Detection principle of EuNP-LFSBs. (a(i)) Preparation of three EuNP-mAb probes. The EuNP-mAb probes were obtained by the activated ester method. (a(ii)) Scanning electron microscope images of EuNP-mAbs. (b) Composition of the EuNP-LFSB system. The fabrication of EuNP-LFSBs includes five parts: a sample pad, conjugate pad, NC membrane, absorption pad, and backing card. (c) The EuNP-LFSB detection schematic. The negative results for OLA, QCT, and MQCA were indicated by the appearance of test line 1 (T1), test line 2 (T2), and test line 3 (T3), respectively, and the control line (C) on the LFSBs. On the contrary, the positive result is indicated by the absence of test lines. (d) Visual identification and quantitative analysis of EuNP-LFSBs. The results were observed by naked eyes under UV light and the fluorescence intensity on the EuNP-LFSBs was read and stored by a fluorescent strip reader.

Figure 2

Optimization of the EuNP-LFSB system. (a) FTIR results for OLA. (b) FTIR results for QCT. (c) FTIR results for MQCA. (d) Influence of various OLA-OVA and EuNP-OLA-mAb concentrations on the T/C value. (e) Influence of various QCT-OVA and EuNP-QCT-mAb concentrations on the T/C value. (f) Influence of various MQCA-BSA and EuNP-MQCA-mAb concentrations on the T/C value. (g) Schematic diagram of three types of mixed probe preparation. (h) Effect of different EuNP-mAb probes mixed ratio on the fluorescence intensity. (i) Position result of the three encapsulated antigens on EuNP-LFSBs. (j) Effect of reaction time on EuNP-LFSBs.

Figure 3

EuNP-LFSB performance evaluation. (a(i)) Schematic diagram of the sensitivity test. (a(ii)) Schematic diagram of the specificity test. (b) Sensitivity analysis of EuNP-LFSBs. The OLA standard curve was y = 0.3005x + 0.4548, R² = 0.9906. The QCT standard curve was y = 0.2837x + 0.6035, R² = 0.9924. The MQCA standard curve was y = 0.4036x + 0.5045, R² = 0.9914. (c) Sensitivity analysis of AuNP-LFSBs.
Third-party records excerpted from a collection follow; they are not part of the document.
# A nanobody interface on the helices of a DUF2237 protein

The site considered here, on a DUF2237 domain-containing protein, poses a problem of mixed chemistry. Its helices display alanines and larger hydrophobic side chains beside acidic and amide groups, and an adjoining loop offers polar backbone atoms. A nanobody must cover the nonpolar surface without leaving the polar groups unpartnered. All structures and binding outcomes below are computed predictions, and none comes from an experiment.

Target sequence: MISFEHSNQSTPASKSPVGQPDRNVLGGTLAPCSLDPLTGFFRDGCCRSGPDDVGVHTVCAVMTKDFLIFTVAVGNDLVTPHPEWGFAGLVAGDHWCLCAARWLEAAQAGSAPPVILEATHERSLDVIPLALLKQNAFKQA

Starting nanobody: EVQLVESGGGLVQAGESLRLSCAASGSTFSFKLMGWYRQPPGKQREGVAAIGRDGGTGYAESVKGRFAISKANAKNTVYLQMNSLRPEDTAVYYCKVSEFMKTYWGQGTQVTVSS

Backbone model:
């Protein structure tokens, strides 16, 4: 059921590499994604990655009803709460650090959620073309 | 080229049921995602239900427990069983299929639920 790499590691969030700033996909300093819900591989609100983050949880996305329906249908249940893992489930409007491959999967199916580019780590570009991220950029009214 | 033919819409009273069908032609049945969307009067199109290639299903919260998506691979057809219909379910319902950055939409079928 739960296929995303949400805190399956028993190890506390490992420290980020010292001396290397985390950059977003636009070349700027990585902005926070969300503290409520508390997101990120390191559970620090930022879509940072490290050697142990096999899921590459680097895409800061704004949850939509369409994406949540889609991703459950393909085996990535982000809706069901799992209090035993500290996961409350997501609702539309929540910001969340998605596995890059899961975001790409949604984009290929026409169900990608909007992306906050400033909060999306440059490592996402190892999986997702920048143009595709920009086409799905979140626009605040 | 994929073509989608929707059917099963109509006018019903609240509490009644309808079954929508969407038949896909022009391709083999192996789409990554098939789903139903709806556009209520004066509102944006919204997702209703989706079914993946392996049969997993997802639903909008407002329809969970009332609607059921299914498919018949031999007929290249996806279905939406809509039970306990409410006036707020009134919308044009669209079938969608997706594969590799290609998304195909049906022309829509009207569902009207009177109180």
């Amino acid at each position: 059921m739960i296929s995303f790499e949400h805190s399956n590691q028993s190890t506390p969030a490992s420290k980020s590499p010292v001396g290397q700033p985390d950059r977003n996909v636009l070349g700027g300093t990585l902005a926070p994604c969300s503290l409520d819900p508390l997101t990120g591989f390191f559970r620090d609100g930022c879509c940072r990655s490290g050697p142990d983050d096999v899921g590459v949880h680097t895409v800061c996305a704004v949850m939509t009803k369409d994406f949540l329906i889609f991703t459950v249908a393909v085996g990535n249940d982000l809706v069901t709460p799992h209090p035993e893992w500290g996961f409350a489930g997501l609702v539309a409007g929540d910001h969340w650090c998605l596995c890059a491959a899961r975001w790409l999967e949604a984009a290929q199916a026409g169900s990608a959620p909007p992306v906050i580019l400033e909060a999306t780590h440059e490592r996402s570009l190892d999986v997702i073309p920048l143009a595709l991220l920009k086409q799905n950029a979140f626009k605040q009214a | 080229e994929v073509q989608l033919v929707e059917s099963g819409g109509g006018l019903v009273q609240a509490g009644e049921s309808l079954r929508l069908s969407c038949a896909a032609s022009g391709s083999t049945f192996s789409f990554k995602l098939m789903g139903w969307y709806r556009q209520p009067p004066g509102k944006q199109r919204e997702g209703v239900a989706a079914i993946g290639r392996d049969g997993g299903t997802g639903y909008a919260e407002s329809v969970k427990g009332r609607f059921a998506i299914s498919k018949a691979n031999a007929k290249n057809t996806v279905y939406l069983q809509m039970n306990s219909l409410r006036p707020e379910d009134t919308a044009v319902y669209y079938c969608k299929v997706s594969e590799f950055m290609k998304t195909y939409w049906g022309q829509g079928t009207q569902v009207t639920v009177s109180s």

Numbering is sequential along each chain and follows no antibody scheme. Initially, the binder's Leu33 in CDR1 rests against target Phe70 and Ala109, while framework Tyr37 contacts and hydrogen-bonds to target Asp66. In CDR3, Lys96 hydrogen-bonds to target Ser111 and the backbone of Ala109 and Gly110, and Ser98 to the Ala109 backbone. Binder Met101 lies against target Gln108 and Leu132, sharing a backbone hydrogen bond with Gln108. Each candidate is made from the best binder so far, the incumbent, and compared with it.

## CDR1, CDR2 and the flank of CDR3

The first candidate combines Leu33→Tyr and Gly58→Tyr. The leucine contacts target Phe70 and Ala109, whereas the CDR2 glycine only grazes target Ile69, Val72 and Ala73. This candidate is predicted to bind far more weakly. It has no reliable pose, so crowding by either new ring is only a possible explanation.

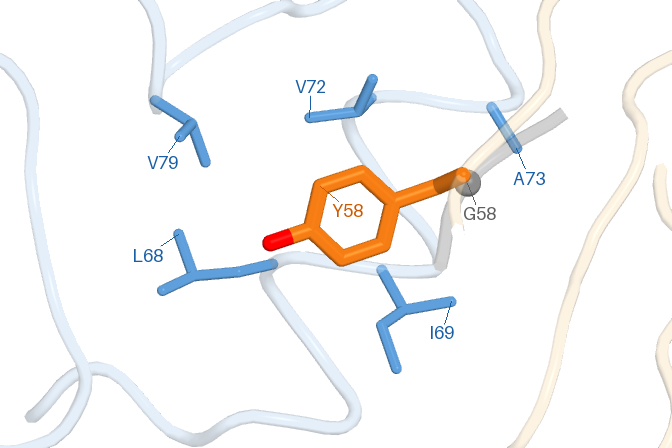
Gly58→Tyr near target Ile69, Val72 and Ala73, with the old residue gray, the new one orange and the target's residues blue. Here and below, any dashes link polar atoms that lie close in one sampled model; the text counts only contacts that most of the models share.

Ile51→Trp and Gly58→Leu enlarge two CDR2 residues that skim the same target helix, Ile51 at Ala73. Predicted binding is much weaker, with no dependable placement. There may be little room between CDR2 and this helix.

The OLA standard curve was y = 0.5211x + 0.1582, R² = 0.9803. The QCT standard curve was y = 0.3367x + 0.386, R² = 0.9884; The MQCA standard curve was y = 0.2981x + 0.1243, R² = 0.9847. (d) Specificity analysis of EuNP-LFSBs. (e) Specificity analysis of AuNPs-LFSBs.

Figure 4

Testing in actual samples. (a) Schematic diagram of actual sample analysis. (b) The results of EuNP-LFSBs and HPLC for 500 actual samples. (c) Table of concordance between the proposed EuNP-LFSBs and HPLC for 500 actual samples tested (sensitivity values [%] used to detect EuNP-mLFIA are shown in red; specificity values [%] are shown in black). (d) The correlation analysis of EuNP-LFSBs and HPLC. (e) Comparison of the consistency of 500 actual samples detected by EuNP-LFSBs and HPLC.